Take a larger scanner, capture a page from a client-laden directory (such as your local Better Business Bureau or ITVA membership list) and then run it through the Cardscan software. In minutes every name and address are neatly databased and ready for telemarketing. Just set it and forget it.
ACT! or Goldmine

Okay, you're either using contact management software or you're going bankrupt. If you read the first instalment of this series (New Products for Producers, TECH issue), back in TECH, you got a head start employing this powerful category of software that manages a database of people, their companies, vital statistics and your interaction with them.

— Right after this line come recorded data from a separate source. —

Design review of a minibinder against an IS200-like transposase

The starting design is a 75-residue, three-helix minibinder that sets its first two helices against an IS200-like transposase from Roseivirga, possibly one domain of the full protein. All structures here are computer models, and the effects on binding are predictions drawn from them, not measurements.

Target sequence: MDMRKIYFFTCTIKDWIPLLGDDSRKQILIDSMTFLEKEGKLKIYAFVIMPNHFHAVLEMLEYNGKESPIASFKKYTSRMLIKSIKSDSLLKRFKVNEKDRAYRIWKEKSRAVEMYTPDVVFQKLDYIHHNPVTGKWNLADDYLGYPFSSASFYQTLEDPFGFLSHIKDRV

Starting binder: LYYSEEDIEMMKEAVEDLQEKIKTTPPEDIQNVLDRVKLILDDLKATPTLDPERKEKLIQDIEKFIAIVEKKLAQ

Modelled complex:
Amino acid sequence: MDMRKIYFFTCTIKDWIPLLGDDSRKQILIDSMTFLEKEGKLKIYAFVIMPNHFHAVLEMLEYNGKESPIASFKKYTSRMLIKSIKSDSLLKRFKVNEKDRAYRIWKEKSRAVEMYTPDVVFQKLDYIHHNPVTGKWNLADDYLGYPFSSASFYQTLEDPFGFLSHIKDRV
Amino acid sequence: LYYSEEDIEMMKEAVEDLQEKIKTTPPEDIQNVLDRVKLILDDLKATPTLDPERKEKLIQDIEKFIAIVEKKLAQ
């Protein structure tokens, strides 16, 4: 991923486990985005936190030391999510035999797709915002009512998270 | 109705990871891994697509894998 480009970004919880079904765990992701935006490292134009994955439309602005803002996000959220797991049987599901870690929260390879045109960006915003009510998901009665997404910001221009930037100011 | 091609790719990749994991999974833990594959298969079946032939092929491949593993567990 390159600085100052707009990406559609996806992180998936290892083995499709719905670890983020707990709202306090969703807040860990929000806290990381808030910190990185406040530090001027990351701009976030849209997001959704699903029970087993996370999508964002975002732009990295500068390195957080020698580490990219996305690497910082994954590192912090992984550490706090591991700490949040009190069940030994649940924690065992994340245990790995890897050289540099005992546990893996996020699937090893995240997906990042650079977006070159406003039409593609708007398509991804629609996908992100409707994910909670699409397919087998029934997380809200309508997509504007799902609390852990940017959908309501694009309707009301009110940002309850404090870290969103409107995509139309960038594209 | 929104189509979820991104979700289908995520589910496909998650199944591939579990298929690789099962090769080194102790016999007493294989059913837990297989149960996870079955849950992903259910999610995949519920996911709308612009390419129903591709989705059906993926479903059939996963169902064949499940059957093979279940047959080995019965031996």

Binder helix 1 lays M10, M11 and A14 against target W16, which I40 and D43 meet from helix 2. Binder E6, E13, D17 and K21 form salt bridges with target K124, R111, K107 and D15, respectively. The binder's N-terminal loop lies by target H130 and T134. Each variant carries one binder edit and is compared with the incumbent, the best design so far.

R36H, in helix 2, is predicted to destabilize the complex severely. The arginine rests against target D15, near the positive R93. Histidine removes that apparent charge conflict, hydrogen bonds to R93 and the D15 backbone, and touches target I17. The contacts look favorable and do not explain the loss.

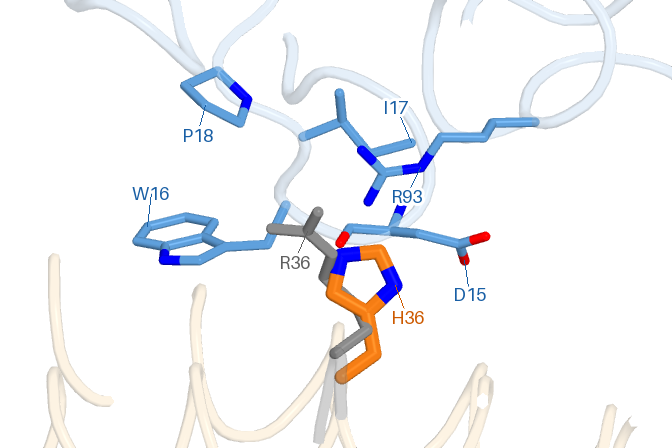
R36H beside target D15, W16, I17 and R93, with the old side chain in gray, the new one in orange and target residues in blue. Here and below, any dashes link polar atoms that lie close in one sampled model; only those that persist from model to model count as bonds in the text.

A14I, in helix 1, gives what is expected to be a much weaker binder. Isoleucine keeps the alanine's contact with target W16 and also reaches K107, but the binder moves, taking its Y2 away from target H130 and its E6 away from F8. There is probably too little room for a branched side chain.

So you already know that there are two leading brands of contact management software, ACT! and Goldmine. But do you know which is best for your company? We've tested both, and while they are both excellent and offer many unique and overlapping features, we discovered that there is a very logical way of deciding which is best for you.

It depends on the size of your company. How many people in your company interact with clients? Count the salespeople, the producers, the freelancers with client contact responsibilities, even the receptionist, if he makes appointments. We found ACT! to be best suited for the small production company with 1-3 client contact people. For larger companies, with dozens of staff members, especially staff on the road or in satellite offices, we found Gold Mine to be an excellent choice.

Each product allows you to create a record for each person in your contact list. Default fields allow for a vast range of vital data, from email addresses to the names and birthdates of children. Don't laugh, a sincere inquiry about that college-bound senior can generate a solid relationship, but you have to remember her name and that's what contact management software does - it works like a super secretary! When a potential client says, "Nothing now, call me back in six weeks." You can pop up the calendar, drop the guy's name in the date six weeks hence and on the appropriate date, an alarm can remind you to call.

ACT! and Goldmine offer tons of facilities to make your contacts (and your wallet) richer. You can store boilerplate letters, transfer data to a PIM, send mass email, fax, whatever. The key difference in the two programs is based on networking - the computer kind. We found that Goldmine is designed to be used across a wide platform of interconnected computers. Tasks may be assigned to a group and then broken down, by color coded markers, into individual group members. Therefore, if you have a five man production team, consisting of a salesperson, producer, designer, the company principal and a secretary, each can be assigned specific tasks with regard to a client and those tasks can be tracked - confidentially, if necessary - by a manager.

ACT! on the other hand, is much more useful if you run a small company where most of the coordination between team members is made face to face. ACT! is simpler to set up and operate. Although it works fine on a small network of four or five computers, it can be installed in minutes, loaded quickly and put to use within an hour of opening the box.

My guess is that most companies start with ACT! and, if large, quickly migrate to Goldmine. Now you can save the money and buy the right program for your outfit.